[Dataset items]
==================================================

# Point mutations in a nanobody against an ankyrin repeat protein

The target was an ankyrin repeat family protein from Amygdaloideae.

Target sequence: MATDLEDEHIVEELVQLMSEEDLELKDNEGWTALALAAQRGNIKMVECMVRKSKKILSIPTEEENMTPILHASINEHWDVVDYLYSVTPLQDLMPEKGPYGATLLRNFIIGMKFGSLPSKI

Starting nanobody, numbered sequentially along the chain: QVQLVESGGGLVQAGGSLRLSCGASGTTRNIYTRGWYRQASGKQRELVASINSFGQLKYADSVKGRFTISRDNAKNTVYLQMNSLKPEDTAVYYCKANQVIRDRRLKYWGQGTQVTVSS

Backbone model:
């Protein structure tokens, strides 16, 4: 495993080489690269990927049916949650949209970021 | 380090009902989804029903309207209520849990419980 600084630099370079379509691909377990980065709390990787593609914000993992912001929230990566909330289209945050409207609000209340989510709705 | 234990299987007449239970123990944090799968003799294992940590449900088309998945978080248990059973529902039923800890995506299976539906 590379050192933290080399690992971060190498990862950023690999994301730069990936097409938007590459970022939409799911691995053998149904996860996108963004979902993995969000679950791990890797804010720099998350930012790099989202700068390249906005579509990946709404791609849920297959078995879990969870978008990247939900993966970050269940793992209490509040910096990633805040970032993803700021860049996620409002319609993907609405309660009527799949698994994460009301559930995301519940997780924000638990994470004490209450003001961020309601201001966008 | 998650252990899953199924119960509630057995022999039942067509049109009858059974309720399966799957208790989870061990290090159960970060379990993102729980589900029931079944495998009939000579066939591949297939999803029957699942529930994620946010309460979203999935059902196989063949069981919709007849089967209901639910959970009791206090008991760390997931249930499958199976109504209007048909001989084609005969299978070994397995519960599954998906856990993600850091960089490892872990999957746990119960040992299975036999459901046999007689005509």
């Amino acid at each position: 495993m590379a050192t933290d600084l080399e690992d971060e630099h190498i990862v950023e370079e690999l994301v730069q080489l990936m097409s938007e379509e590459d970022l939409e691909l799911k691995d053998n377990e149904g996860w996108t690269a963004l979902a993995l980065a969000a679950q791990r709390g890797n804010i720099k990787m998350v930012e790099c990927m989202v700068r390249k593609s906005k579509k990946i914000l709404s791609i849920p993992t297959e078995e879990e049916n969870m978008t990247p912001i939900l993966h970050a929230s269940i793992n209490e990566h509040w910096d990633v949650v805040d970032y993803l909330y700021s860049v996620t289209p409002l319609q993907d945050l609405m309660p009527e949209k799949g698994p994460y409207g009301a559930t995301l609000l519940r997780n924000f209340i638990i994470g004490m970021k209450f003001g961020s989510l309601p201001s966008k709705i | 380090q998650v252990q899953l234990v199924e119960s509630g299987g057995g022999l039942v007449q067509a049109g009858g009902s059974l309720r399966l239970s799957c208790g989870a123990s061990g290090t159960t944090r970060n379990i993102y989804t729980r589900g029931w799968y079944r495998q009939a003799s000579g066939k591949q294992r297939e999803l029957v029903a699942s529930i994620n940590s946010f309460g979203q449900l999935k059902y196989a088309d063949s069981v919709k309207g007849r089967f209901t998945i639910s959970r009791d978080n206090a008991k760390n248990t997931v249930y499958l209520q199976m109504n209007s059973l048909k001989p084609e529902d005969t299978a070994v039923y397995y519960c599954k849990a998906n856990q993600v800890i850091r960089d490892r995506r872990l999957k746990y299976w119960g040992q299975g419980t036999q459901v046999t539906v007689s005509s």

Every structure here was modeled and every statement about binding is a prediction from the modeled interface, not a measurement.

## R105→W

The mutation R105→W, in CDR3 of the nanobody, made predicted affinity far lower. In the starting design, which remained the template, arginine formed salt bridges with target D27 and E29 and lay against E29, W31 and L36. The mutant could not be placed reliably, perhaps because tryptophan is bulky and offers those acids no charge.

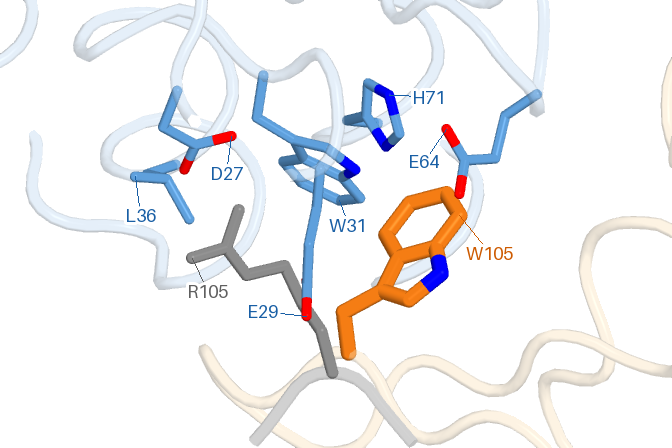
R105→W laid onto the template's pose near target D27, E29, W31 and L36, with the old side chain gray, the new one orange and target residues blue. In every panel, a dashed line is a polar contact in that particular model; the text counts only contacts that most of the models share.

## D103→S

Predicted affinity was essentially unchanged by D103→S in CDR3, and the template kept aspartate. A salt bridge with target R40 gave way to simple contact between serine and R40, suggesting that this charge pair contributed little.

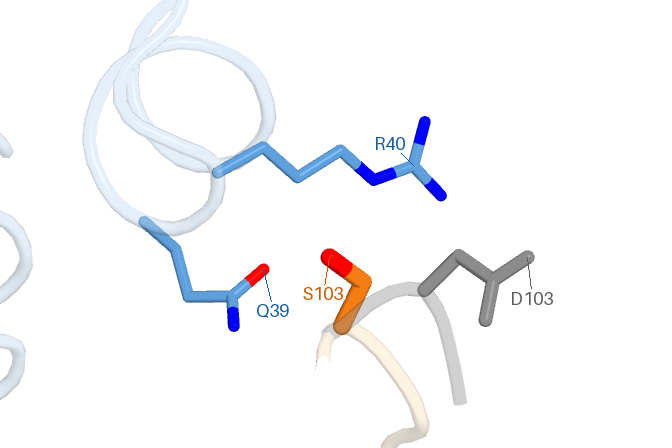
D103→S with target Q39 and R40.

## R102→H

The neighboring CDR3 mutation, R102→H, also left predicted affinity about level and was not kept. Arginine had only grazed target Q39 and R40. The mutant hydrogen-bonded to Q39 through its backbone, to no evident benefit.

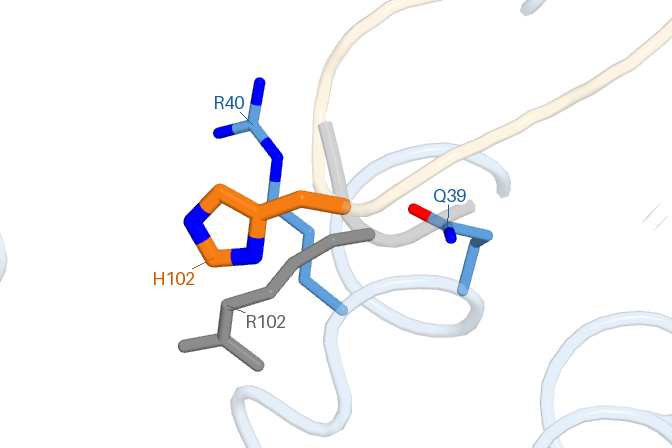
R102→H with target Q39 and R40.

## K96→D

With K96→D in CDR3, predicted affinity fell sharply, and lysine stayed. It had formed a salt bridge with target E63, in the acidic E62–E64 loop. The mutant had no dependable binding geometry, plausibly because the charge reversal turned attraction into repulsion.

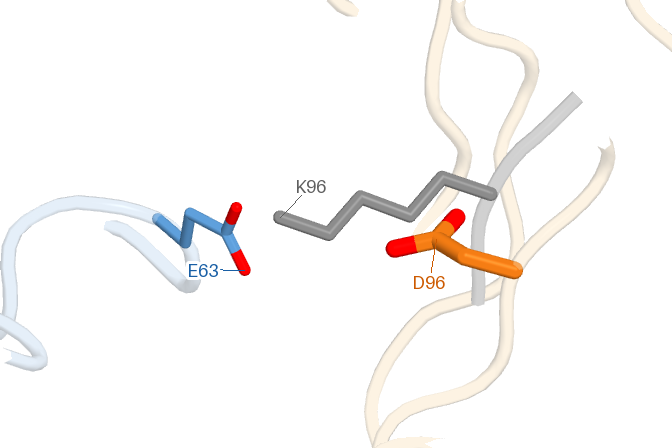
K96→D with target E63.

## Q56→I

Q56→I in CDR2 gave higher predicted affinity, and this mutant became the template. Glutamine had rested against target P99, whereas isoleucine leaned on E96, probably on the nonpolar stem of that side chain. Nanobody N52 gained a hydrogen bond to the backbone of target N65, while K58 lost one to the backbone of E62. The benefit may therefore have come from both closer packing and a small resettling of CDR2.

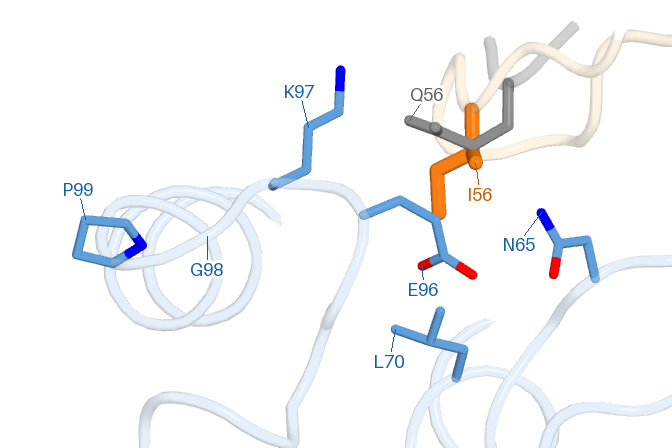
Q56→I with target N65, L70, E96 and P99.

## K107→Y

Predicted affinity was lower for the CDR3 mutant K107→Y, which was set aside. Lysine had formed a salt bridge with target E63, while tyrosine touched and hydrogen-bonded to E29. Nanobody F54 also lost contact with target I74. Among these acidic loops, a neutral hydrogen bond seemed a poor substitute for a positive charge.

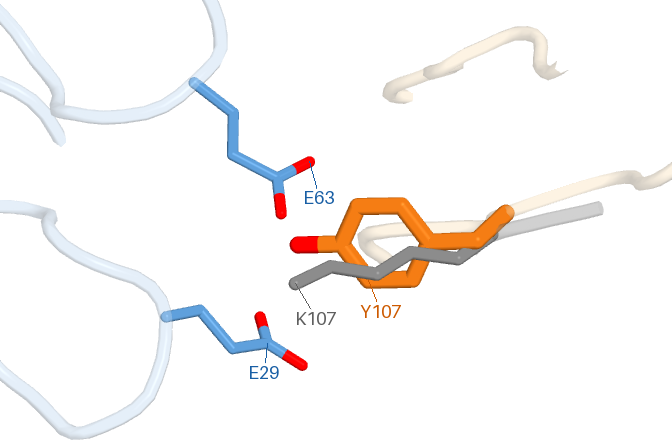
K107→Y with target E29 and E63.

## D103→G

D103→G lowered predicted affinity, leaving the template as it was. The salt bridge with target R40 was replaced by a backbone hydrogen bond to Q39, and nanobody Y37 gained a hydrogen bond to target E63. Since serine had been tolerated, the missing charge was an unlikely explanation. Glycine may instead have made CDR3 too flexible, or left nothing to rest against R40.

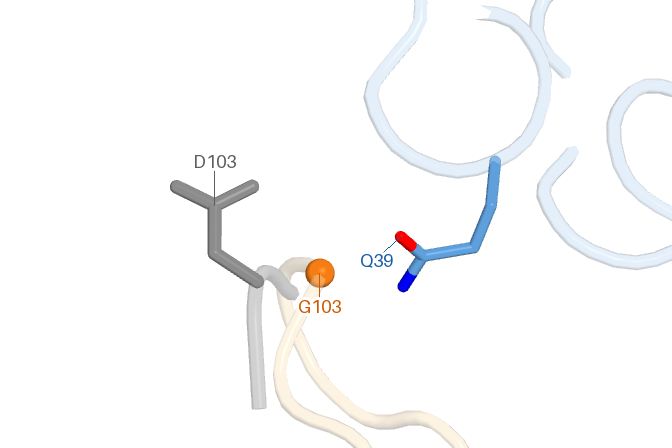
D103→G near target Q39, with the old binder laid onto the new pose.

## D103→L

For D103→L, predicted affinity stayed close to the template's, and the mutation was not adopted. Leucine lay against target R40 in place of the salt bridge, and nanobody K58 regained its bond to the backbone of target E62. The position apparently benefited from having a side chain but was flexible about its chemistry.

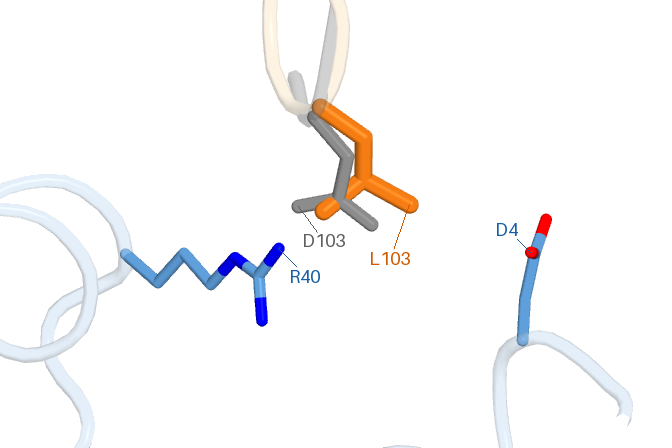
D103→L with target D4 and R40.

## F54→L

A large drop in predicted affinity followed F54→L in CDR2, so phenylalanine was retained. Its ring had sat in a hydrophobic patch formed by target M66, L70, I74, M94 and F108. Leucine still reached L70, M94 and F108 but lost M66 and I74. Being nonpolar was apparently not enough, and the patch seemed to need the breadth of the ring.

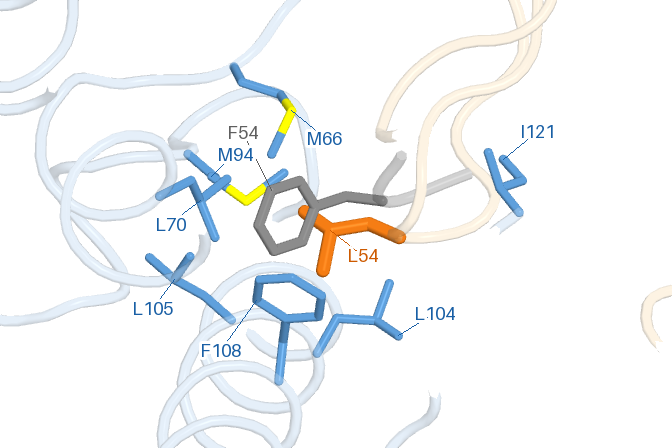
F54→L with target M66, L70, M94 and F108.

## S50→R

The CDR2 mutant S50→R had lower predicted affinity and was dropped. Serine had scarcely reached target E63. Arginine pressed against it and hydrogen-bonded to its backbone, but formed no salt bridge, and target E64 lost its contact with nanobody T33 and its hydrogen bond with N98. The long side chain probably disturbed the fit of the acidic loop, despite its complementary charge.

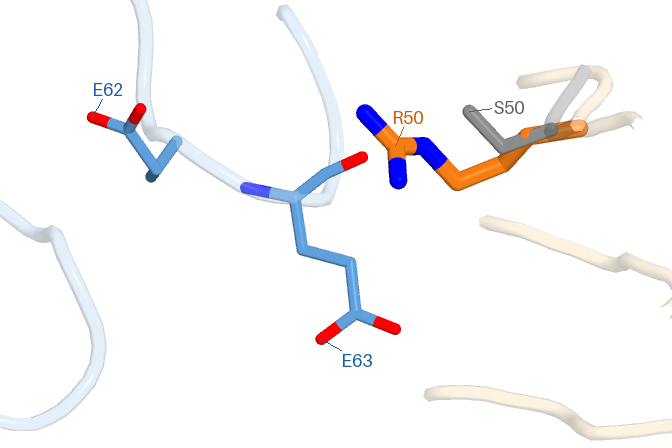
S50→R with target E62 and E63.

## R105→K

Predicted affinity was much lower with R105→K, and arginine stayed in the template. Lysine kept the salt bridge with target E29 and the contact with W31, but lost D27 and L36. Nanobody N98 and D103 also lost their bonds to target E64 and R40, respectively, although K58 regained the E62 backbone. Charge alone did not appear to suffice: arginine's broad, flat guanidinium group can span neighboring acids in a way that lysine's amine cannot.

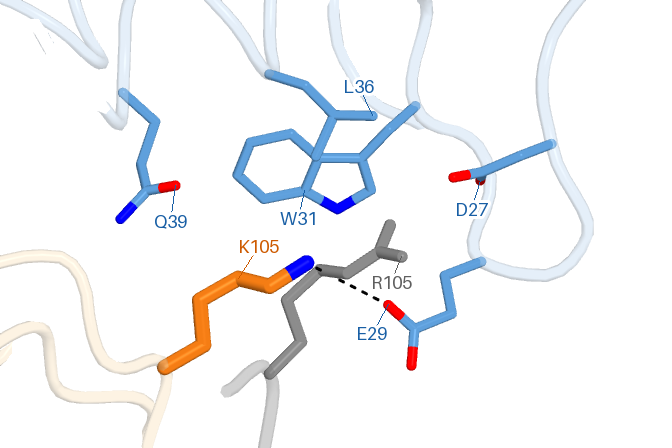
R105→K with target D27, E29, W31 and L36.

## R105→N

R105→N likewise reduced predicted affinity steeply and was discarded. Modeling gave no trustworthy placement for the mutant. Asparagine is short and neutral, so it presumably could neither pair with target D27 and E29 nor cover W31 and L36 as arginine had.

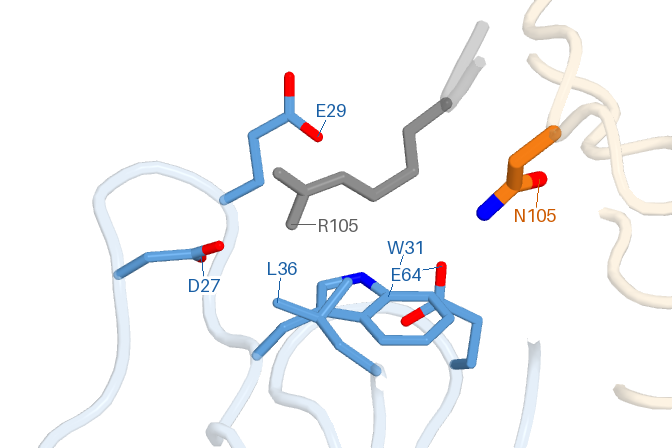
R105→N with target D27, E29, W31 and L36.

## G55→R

==================================================

ASSIGNED TASK:
From the data above, copy every line where "nonpolar" appears.

OUTPUT OF THE EXERCISE:
Q56→I in CDR2 gave higher predicted affinity, and this mutant became the template. Glutamine had rested against target P99, whereas isoleucine leaned on E96, probably on the nonpolar stem of that side chain. Nanobody N52 gained a hydrogen bond to the backbone of target N65, while K58 lost one to the backbone of E62. The benefit may therefore have come from both closer packing and a small resettling of CDR2.
A large drop in predicted affinity followed F54→L in CDR2, so phenylalanine was retained. Its ring had sat in a hydrophobic patch formed by target M66, L70, I74, M94 and F108. Leucine still reached L70, M94 and F108 but lost M66 and I74. Being nonpolar was apparently not enough, and the patch seemed to need the breadth of the ring.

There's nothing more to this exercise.